(DATA SHOWN begins)

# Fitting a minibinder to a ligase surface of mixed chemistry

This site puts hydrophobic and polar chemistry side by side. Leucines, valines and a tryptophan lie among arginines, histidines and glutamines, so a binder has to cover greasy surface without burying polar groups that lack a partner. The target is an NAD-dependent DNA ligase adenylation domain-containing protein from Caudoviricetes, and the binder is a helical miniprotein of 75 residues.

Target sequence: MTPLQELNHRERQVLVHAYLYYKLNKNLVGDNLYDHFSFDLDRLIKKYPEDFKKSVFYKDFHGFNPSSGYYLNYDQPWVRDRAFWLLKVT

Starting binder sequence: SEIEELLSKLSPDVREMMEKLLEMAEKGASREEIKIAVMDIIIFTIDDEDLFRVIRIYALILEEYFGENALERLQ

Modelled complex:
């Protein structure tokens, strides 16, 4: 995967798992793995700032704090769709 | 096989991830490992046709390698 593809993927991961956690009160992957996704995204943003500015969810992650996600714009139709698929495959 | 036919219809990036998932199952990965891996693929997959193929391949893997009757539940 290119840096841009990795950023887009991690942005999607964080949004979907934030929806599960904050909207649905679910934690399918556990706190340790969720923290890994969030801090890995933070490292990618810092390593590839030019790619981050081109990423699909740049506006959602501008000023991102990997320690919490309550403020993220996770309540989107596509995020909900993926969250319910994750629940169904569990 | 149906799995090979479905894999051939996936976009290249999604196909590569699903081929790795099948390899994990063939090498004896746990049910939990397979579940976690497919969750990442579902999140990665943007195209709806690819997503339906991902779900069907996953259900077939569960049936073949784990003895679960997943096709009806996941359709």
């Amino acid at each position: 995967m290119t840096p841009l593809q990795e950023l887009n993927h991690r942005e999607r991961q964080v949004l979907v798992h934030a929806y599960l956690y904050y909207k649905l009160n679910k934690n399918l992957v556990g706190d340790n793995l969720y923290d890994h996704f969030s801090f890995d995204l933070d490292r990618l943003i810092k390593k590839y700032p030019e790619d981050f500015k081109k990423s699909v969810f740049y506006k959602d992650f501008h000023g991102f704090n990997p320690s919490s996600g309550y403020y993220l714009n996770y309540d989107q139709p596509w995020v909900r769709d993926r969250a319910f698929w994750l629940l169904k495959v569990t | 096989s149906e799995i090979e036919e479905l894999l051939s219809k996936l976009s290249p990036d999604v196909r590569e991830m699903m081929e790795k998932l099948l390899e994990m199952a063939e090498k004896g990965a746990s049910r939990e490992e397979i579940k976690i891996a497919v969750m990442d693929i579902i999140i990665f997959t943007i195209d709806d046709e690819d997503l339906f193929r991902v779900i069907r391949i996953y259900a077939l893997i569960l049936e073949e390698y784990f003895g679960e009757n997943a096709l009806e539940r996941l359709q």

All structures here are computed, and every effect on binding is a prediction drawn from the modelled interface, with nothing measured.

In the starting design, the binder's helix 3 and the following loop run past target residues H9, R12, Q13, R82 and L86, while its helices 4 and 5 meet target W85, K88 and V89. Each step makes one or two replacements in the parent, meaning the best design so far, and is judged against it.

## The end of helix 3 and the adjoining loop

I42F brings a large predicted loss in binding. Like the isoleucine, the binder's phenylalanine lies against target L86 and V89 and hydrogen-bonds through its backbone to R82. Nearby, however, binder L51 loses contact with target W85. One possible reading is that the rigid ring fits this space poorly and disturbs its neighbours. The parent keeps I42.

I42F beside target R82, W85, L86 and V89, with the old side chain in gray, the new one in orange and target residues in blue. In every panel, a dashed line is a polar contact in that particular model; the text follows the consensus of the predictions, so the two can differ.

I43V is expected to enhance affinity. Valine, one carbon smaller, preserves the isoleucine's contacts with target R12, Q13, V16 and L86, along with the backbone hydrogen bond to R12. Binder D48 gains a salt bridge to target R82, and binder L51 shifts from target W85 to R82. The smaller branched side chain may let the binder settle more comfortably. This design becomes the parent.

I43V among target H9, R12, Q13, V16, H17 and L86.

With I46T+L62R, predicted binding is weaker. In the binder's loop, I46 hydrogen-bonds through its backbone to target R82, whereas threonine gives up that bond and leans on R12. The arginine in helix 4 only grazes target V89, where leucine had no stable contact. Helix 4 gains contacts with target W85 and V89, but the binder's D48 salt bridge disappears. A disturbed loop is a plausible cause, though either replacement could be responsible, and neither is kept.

(DATA SHOWN ends)

→ WHAT YOU HAVE TO DO
Which lines of the data above contain "surface"? Copy each one.

→ ANSWER FOR THIS EXERCISE
# Fitting a minibinder to a ligase surface of mixed chemistry
This site puts hydrophobic and polar chemistry side by side. Leucines, valines and a tryptophan lie among arginines, histidines and glutamines, so a binder has to cover greasy surface without burying polar groups that lack a partner. The target is an NAD-dependent DNA ligase adenylation domain-containing protein from Caudoviricetes, and the binder is a helical miniprotein of 75 residues.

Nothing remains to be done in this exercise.